IMPLICATIONS: INSECT ION TRANSPORT AS A GENERAL MODEL FOR THE ENERGIZATION OF ANIMAL PLASMA MEMBRANES
Harvey (1980) and Harvey et al. (1983) postulated several different ion pumps, though closely related, to describe the different ion transport mechanisms in insect gastrointestinal epithelia. With the application of the proton pump hypothesis to all ouabain-insensitive insect electrogenic ion transport, the problem of different ion pumps is reduced to a common principle, satisfying the researchers’ expectation of a ‘simplicity of nature’. The primary energizing element, the proton pump, is identical in all cases. However, the different transepithelial electrochemical ion gradients have to be accomplished by different types of secondary active H+-dependent ion transport. The early invention of the primary proton pump seems to be more fundamental and conservative than the evolution of a variety of energetically coupled transporters, by which the regulation of osmotic and ionic conditions could specifically be adapted to the various requirements imposed by the different biotopes and diets of the numerous insect species.

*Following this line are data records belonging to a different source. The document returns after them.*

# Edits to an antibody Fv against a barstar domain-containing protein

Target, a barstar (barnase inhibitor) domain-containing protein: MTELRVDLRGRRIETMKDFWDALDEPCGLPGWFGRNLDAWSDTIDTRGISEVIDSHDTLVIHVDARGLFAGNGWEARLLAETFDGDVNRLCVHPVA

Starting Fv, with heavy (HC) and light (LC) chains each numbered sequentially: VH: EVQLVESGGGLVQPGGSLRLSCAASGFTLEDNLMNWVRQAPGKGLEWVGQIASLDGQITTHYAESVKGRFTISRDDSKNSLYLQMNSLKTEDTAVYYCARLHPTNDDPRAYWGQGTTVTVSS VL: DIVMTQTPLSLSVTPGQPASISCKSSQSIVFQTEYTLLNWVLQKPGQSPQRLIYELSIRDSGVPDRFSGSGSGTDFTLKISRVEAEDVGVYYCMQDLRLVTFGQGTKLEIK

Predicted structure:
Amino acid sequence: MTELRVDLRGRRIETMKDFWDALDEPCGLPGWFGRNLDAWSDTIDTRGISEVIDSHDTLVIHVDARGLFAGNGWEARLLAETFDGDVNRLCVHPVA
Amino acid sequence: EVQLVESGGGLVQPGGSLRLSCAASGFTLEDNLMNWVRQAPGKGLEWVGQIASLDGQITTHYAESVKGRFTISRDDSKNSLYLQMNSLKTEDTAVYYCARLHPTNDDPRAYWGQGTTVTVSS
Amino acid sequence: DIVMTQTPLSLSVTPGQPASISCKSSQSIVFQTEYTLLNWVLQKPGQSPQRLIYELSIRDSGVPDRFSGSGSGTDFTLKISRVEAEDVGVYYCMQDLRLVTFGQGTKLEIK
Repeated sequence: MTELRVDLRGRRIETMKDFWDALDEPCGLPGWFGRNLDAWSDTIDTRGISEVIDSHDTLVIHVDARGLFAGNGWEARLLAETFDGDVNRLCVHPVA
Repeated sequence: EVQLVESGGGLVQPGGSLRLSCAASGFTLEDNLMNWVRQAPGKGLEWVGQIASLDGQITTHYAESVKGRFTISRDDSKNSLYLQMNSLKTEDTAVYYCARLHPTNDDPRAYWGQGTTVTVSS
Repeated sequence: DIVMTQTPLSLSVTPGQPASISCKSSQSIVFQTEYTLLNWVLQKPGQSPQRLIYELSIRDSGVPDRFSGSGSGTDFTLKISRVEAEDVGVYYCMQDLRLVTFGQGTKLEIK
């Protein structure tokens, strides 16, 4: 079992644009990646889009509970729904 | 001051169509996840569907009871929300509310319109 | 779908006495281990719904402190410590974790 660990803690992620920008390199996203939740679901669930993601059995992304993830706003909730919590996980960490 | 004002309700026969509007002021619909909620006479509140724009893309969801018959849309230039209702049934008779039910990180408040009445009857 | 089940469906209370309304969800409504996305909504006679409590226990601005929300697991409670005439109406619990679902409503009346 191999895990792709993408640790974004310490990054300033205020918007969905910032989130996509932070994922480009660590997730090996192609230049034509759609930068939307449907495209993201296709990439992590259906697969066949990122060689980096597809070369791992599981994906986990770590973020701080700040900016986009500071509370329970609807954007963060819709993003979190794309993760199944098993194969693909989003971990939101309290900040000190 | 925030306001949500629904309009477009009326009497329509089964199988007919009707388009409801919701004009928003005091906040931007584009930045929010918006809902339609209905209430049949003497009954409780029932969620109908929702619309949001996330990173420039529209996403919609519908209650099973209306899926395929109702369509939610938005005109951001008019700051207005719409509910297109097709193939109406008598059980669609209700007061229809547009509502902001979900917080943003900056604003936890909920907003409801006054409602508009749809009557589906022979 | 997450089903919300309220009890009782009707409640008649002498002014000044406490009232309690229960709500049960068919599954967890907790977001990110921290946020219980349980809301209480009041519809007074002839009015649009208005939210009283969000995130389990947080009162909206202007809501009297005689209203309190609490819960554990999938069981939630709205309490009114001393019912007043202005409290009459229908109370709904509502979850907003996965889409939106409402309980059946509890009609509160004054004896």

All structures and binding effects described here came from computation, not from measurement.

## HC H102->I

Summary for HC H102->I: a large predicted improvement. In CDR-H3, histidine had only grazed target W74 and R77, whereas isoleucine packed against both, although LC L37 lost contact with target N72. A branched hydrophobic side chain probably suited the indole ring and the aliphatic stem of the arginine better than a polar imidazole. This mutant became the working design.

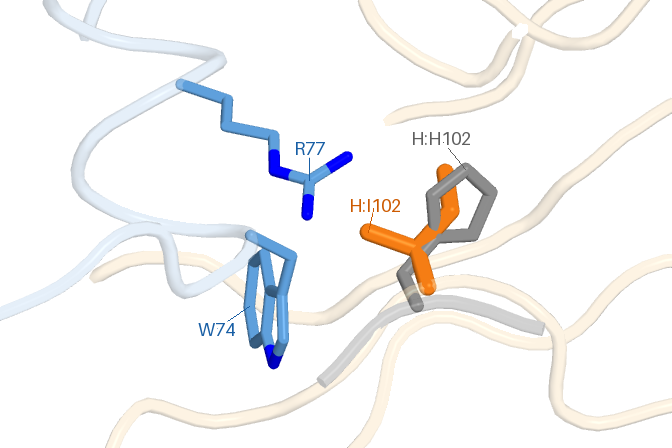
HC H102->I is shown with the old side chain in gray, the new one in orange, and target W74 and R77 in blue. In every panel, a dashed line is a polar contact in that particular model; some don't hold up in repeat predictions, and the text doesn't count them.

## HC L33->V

In addition, increasing knowledge about other plasma membrane V-ATPases (see Gluck, 1992; Brown et al. 1992; Harvey, 1992) may even permit one to speculate that many of the controversial epithelial transport mechanisms in vertebrate tissues, such as the K+ transport in the stria vascularis of the inner ear (Runhaar et al. 1991), are energized by a V-ATPase and not, or not exclusively, by the common Na+/K+-ATPase. Thus, V-ATPases in animal plasma membranes may serve not only for acid secretion, as in urinary epithelia (see Gluck, 1992; Brown et al. 1992) or osteoclasts (see Chatterjee et al. 1992), but also for energizing water and solute transport by secondary active transport processes. A more widespread membrane energization by a V-ATPase would break the dogma of the Na+/K+-ATPase as the single energizing ion pump in animal plasma membranes, irrespective of the discovery of further new primary ion pumps (such as the chloride pump in Acetabularia acetabulum;Ikeda et al. 1990). It looks as if Harvey’s (1980) foreseeing statement turned out to be true: ‘It is not that the insect gut is an unfavorable object of study but rather that the analysis of the gut has been uneven’; Wigglesworth’s faith in the value of insects as suitable objects for physiological analysis is justified once again (see Wigglesworth, 1948).
Supported by the DFG (Wi 698) and the EEC (SC 1 *-CT90-0480). I am greatly indebted to Helmut Wieczorek for intense discussion and continuous support of my work and to Bruni Forg-Brey, Alexandra Lepier, Giinter Loffelmann, Andi Speiser and Bernhard Zimmermann for excellent cooperation. Furthermore, I would like to thank Wolfgang Zeiske and Bill Harvey for helpful comments on the manuscript.